### HOW TO COMPLETE THIS TASK
Lines from the one containing "## 7. L12F/R28Q" through the last line of the data are to be repeated word for word, both ends included.

### EXERCISE DATA
________________

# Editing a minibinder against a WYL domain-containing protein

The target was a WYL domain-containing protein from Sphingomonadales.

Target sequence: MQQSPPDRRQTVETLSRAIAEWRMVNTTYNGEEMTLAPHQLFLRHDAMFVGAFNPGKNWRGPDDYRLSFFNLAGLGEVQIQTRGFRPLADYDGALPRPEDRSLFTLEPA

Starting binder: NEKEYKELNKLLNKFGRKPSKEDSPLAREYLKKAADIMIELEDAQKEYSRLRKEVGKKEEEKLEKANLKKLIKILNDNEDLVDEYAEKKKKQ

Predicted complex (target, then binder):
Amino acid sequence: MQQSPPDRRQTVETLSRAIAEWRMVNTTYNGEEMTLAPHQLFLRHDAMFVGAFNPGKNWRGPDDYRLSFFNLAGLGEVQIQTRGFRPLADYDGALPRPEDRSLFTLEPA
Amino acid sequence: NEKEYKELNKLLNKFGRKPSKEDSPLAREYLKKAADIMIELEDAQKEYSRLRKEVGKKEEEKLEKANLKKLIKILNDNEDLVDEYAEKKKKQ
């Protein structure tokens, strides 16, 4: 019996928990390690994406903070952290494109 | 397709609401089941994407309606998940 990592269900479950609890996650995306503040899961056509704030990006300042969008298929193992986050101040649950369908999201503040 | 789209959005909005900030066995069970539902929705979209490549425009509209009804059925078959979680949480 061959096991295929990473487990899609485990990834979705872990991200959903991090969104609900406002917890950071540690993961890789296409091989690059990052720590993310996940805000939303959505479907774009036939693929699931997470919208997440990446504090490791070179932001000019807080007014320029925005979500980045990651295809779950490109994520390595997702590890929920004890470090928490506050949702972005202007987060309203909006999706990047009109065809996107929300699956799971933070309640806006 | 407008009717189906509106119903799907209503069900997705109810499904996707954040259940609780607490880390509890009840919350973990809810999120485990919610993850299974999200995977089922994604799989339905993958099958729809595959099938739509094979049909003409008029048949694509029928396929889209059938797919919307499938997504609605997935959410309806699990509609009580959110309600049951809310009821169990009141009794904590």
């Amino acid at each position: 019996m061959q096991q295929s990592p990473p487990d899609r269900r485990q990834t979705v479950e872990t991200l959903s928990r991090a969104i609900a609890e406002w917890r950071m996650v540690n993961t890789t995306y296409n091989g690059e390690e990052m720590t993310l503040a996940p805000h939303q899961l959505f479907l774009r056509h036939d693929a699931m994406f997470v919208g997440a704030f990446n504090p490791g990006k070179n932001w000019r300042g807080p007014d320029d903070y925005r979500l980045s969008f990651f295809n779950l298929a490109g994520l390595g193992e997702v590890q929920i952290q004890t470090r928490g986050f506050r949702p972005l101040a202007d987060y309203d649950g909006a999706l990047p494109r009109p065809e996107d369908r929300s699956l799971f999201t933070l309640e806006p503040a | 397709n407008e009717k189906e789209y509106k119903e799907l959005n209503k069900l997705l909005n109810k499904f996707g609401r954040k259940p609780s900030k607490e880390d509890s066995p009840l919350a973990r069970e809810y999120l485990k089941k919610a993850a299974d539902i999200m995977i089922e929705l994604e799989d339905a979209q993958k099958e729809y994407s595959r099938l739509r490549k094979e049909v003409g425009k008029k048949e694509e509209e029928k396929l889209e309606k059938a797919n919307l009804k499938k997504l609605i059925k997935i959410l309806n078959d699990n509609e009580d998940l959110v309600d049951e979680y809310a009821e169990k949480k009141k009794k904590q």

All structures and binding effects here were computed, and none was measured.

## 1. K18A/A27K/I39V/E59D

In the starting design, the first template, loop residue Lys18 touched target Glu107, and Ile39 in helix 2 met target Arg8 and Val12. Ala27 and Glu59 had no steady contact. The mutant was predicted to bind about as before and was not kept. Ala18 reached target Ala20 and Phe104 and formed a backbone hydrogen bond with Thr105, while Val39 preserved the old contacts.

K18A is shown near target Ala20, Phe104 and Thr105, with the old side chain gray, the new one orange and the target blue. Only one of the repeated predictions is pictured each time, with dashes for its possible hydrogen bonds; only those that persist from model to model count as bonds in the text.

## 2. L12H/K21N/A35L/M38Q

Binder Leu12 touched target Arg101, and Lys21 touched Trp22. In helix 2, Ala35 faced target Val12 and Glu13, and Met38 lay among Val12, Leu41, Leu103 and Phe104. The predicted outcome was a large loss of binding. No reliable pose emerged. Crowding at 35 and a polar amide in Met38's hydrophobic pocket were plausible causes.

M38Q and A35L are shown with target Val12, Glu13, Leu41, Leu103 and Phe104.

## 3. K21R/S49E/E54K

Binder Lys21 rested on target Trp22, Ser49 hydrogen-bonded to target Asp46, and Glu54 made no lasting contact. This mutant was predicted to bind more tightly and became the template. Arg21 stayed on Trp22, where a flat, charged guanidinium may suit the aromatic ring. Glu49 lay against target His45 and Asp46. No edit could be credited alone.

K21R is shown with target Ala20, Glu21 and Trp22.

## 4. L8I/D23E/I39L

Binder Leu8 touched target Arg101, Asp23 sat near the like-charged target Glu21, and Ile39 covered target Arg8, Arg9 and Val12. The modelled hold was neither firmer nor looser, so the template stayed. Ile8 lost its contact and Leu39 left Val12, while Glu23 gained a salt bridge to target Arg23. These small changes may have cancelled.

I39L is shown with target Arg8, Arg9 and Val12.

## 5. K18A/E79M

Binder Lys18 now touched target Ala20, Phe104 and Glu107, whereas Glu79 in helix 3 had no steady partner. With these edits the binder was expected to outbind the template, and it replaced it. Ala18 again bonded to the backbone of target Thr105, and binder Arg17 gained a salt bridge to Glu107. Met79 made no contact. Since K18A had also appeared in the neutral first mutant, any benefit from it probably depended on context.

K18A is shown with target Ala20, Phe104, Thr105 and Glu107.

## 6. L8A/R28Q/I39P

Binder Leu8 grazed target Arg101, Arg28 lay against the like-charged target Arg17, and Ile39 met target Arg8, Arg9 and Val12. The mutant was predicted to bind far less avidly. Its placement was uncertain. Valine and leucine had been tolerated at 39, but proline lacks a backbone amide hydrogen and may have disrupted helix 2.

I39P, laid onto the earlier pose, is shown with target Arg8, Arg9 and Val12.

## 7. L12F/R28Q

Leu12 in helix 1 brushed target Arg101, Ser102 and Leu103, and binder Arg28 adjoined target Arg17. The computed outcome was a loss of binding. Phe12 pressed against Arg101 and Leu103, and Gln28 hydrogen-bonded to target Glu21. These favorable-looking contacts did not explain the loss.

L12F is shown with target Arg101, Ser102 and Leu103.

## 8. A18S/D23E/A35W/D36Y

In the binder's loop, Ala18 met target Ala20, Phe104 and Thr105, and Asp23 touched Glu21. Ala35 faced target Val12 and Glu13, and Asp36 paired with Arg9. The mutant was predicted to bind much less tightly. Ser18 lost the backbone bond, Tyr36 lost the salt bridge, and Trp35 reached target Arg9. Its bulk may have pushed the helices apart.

________________

### OUTPUT BELOW
## 7. L12F/R28Q

Leu12 in helix 1 brushed target Arg101, Ser102 and Leu103, and binder Arg28 adjoined target Arg17. The computed outcome was a loss of binding. Phe12 pressed against Arg101 and Leu103, and Gln28 hydrogen-bonded to target Glu21. These favorable-looking contacts did not explain the loss.

L12F is shown with target Arg101, Ser102 and Leu103.

## 8. A18S/D23E/A35W/D36Y

In the binder's loop, Ala18 met target Ala20, Phe104 and Thr105, and Asp23 touched Glu21. Ala35 faced target Val12 and Glu13, and Asp36 paired with Arg9. The mutant was predicted to bind much less tightly. Ser18 lost the backbone bond, Tyr36 lost the salt bridge, and Trp35 reached target Arg9. Its bulk may have pushed the helices apart.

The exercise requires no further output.